Early in the development of a complex organism, when it is a ball of indistinguishable cells, BMP gradients are responsible for partitioning embryos into neural and non-neural tissue. During this phase, often referred to as neural induction, high levels of BMPs in non-neural regions actively suppress neural development. This role of BMPs is one of the best examples of a conserved evolutionary process.
However, it has been less clear whether BMPs also play a common role in further subdividing the nerve tissue into three distinct regions. Although the so-called neural identity genes get switched on in a similar pattern in relation to the BMP source, it has been speculated that distinct mechanisms operate to determine those activation patterns in fruit flies versus vertebrates. For example, in vertebrates a protein called Hedgehog is a key patterning agent in this process, while in flies a gradient of a different protein called Dorsal plays a comparable role.
“Because of the dominant role of the gradient of Dorsal protein, it has not been possible to directly test the role of BMPs in patterning nerve tissue in fruit flies.” explained Mieko Mizutani, a postdoctoral researcher in biology at UCSD and the lead author on the paper. “Eliminating Dorsal results in embryos that do not have any nerve tissue. Therefore, we had to genetically reconstruct embryos that had a uniform concentration of Dorsal throughout. Then we could examine how neural patterning was affected by a BMP gradient. The techniques took approximately fours years to develop and will also be useful for future research to understand how the many genes of the genome are turned on or off in groups.”
In these embryos with a uniform concentration of Dorsal, the researchers switched on the gene for the fruit fly BMP in a narrow stripe. Using a technique called multiplex labeling that Bier, Mizutani and fellow UCSD biologists developed two years ago, Mizutani was able to use different colored fluorescent molecules to determine which neural identity genes were activated in response to the BMP gradient. She determined that BMPs acted the same way as they do earlier during neural induction, namely to shut off neural identity genes. Because BMPs can shut some neural genes off better than others, the pattern in which the neural identity genes get switched off depends on the concentration of BMP.

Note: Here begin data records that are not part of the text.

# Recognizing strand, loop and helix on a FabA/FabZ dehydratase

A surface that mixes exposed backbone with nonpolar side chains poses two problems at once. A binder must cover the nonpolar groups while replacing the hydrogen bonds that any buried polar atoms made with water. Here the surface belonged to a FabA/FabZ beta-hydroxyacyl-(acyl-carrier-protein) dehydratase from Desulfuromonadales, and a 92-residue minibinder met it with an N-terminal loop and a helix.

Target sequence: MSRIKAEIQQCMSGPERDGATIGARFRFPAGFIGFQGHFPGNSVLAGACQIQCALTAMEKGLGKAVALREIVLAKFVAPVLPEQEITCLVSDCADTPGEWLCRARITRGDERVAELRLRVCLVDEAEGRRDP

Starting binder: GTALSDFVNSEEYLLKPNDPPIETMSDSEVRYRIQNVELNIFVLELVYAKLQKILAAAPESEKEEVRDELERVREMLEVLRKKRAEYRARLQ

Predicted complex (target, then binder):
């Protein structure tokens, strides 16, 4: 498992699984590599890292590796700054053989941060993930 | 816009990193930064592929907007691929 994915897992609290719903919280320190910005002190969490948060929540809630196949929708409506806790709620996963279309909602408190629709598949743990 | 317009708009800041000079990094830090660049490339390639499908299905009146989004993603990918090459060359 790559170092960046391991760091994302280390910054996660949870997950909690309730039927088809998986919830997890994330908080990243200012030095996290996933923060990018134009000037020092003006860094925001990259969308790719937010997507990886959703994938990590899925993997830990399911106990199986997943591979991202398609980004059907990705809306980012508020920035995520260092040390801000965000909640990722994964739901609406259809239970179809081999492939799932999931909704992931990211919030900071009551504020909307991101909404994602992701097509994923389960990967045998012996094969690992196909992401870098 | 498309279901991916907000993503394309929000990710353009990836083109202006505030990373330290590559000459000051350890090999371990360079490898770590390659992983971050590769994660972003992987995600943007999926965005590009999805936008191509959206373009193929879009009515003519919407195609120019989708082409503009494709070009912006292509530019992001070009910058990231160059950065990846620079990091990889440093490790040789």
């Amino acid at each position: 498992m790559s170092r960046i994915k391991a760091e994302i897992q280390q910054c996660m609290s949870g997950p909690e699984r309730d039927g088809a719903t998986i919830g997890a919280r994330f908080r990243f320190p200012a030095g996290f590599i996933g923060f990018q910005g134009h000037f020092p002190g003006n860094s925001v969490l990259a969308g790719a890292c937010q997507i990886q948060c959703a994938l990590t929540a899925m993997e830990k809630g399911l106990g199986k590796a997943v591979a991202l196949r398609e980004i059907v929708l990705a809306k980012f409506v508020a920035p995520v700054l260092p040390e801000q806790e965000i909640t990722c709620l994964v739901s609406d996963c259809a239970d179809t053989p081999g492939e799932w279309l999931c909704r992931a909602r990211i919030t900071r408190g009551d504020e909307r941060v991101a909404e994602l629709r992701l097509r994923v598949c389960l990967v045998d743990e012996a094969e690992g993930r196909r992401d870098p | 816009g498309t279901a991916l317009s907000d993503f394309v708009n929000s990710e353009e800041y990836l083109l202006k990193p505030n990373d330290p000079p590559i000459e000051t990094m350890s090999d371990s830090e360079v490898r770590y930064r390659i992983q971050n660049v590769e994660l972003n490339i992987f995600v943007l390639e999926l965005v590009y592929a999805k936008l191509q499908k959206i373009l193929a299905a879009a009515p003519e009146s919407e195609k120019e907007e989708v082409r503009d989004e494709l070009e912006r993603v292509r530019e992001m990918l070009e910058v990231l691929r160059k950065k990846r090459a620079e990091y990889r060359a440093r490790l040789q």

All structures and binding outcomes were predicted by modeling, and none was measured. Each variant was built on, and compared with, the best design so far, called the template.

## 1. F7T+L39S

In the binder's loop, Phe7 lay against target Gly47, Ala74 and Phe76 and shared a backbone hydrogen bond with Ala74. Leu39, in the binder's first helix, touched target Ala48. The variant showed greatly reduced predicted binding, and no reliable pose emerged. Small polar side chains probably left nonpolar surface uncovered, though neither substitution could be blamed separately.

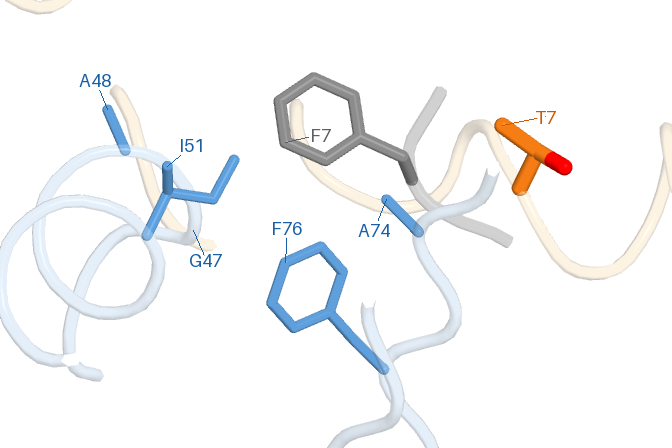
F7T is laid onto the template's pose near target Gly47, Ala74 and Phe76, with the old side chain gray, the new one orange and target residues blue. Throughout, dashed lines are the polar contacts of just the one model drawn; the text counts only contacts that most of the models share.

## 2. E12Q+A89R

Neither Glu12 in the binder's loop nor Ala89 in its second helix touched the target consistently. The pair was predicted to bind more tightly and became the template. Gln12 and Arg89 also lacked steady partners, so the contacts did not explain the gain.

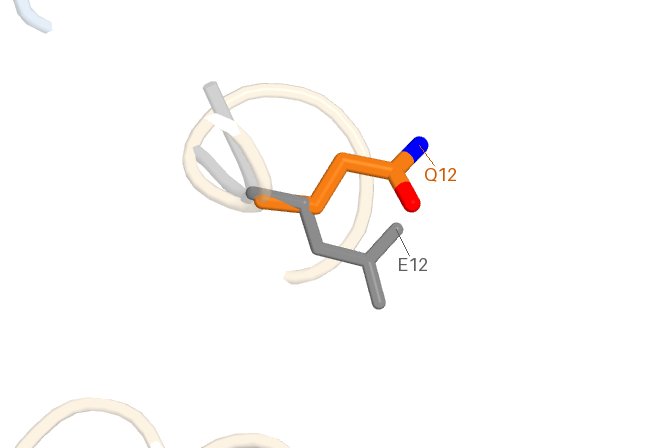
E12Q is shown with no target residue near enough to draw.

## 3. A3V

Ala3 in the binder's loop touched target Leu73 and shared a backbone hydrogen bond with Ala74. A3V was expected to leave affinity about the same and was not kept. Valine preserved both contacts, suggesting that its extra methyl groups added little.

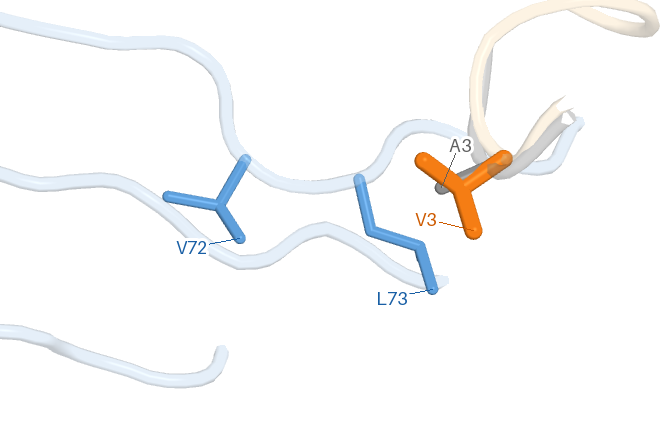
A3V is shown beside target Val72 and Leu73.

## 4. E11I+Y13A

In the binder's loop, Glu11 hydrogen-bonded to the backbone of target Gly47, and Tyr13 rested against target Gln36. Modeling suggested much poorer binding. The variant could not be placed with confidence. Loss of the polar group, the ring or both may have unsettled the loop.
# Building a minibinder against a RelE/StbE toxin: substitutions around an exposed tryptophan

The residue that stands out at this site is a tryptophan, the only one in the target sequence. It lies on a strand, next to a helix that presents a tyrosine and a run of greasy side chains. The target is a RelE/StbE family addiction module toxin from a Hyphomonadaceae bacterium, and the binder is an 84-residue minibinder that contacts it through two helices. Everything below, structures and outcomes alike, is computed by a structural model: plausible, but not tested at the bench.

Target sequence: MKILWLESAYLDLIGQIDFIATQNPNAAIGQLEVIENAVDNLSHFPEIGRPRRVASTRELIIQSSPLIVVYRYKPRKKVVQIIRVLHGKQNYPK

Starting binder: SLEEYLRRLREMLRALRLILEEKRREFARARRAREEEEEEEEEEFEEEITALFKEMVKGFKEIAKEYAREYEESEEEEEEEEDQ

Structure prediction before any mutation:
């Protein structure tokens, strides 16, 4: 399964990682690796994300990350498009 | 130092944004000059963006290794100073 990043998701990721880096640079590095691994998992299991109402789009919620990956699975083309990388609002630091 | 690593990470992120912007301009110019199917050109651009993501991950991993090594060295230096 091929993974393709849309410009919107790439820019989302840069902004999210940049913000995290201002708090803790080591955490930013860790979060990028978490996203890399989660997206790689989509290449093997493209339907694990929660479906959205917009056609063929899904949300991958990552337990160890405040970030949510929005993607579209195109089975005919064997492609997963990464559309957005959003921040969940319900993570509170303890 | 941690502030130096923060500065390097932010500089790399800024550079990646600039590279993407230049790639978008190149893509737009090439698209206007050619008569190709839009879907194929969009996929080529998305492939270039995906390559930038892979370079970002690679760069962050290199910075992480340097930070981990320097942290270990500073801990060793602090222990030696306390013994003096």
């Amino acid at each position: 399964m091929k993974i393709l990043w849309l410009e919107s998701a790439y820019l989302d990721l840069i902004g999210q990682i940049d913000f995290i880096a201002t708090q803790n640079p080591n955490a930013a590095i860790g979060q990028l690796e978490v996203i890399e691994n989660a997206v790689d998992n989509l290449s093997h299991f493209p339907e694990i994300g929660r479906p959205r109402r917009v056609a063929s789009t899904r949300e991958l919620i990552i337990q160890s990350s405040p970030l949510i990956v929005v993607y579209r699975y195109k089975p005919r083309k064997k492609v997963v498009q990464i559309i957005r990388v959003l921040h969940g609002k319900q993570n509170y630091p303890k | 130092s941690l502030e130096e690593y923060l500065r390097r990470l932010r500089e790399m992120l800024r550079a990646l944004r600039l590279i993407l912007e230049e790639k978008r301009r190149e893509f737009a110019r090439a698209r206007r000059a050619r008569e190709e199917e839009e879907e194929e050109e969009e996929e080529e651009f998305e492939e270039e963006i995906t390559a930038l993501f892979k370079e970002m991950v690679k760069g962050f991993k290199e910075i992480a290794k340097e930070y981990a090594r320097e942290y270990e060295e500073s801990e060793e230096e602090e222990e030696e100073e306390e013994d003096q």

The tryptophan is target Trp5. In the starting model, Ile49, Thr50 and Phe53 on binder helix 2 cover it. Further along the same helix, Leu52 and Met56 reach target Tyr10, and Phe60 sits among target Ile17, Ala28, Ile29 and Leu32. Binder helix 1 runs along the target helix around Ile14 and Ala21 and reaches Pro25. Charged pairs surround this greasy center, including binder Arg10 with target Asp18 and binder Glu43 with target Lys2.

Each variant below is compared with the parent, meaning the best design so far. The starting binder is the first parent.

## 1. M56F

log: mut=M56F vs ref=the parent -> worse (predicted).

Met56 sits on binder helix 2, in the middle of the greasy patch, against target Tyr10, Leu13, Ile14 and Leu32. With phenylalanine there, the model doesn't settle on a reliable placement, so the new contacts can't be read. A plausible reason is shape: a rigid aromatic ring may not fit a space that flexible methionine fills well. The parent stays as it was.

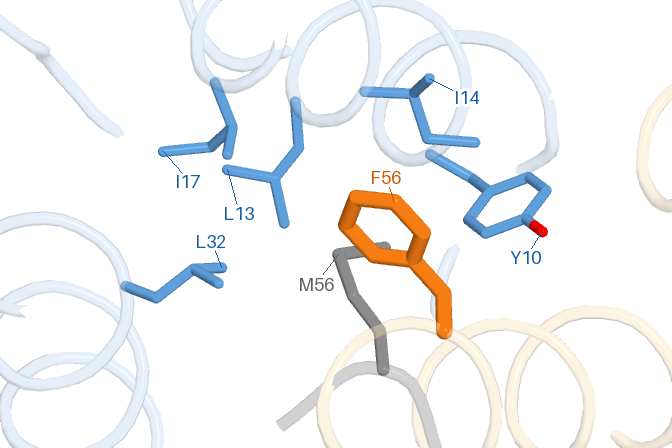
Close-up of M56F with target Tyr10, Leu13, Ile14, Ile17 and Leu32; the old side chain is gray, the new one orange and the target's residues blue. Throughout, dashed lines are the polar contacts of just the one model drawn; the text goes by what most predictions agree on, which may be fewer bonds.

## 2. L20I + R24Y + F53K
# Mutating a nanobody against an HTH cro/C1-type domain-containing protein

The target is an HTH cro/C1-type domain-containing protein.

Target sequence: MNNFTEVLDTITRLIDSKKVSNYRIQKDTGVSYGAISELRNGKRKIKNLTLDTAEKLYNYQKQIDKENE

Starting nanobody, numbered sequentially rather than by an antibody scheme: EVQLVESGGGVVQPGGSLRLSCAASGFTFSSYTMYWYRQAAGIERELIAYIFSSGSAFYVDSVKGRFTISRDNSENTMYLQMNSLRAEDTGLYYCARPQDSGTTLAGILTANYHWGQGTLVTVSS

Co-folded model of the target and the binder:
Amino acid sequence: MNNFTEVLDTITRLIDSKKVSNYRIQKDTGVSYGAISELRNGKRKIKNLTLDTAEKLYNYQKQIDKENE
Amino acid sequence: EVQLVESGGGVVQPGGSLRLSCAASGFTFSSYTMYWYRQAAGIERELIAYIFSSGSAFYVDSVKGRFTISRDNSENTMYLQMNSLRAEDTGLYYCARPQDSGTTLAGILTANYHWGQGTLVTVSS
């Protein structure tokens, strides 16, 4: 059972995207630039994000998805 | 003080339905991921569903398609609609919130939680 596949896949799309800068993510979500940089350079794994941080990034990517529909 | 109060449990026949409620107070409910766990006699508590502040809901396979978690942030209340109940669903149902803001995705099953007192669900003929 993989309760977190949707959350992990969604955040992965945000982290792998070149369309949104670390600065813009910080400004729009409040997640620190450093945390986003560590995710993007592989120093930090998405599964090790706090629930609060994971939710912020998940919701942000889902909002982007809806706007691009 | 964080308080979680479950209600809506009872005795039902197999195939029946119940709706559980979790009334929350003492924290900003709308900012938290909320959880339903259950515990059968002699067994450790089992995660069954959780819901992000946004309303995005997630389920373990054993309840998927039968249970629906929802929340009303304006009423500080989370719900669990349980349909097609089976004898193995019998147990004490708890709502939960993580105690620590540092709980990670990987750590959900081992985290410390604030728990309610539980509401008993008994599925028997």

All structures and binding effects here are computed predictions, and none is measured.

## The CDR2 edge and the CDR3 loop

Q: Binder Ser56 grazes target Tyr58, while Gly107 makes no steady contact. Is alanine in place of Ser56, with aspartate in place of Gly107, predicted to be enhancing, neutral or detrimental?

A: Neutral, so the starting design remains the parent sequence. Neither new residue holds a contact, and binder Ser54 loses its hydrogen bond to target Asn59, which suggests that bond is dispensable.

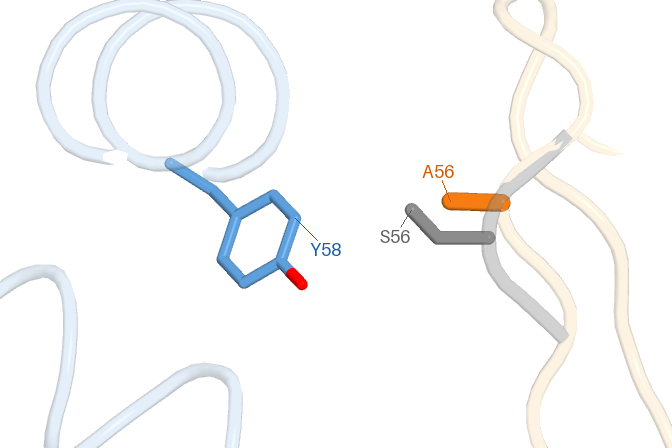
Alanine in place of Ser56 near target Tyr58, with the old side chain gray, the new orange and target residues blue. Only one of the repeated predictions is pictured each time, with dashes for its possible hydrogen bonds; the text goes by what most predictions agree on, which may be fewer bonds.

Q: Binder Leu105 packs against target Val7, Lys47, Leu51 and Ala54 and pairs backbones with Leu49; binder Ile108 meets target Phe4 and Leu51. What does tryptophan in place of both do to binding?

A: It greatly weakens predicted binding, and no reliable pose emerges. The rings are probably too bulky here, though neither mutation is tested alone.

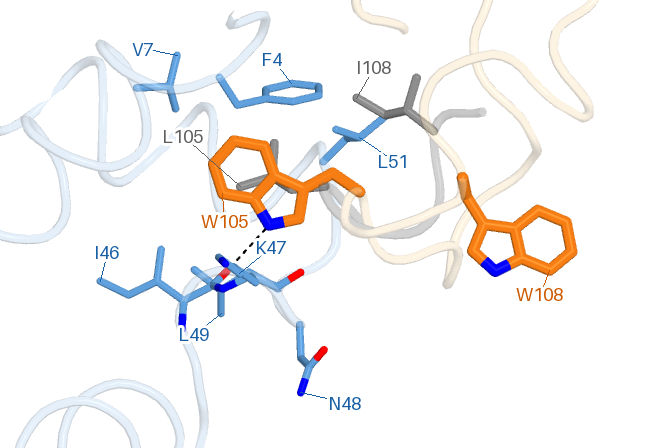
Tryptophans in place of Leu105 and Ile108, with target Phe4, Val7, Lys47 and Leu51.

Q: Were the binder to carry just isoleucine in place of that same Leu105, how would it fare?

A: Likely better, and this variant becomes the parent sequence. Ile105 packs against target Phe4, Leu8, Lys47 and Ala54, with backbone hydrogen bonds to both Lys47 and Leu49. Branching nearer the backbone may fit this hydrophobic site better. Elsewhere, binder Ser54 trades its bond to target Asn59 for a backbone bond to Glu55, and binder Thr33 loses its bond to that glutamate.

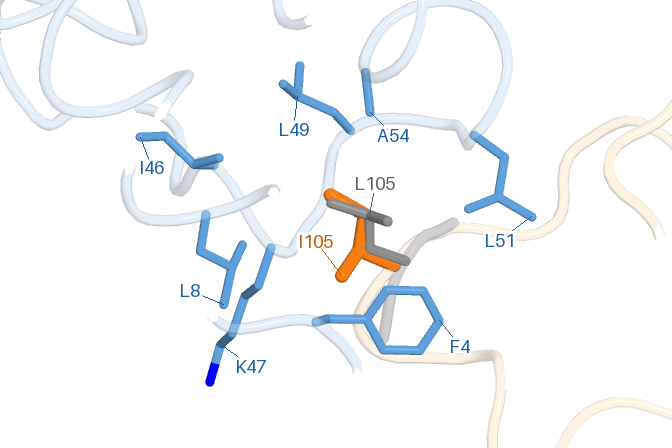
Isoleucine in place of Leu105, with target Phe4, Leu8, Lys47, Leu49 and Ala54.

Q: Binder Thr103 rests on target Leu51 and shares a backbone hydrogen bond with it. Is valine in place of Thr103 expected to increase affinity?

The finding that a BMP gradient controlled neural development in fruit flies prompted the authors to ask whether the same might be true in vertebrates. Bier and Mizutani collaborated with Henk Roelink, a professor of biology at the University of Washington, Seattle and his graduate student Néva Meyer. They performed analogous experiments on chick embryos.
Roelink and Meyer added doses of BMP to a Petri plate containing nerve tissue from early chick embryos. As with fruit flies, they had to hold constant the concentration of another protein involved in dorsal-ventral patterning (in this case Hedgehog rather than Dorsal). The neural identity genes in chick responded to the BMP gradient just as their counterparts responded in fruit flies. “Our findings suggest that BMPs may once have been sufficient to organize the entire dorsal-ventral axis of a common ancestor,” concluded Bier.
“BMPs and the neural identity genes appear to have been conserved in evolution, while other cues such as Dorsal in flies and Hedgehog in vertebrates may have been borrowed from other pattern systems after the split between vertebrate and invertebrate lineages. As larger organisms evolved, the gradient of a single protein may not have been able to provide sufficient information to subdivide the embryo from top to bottom.”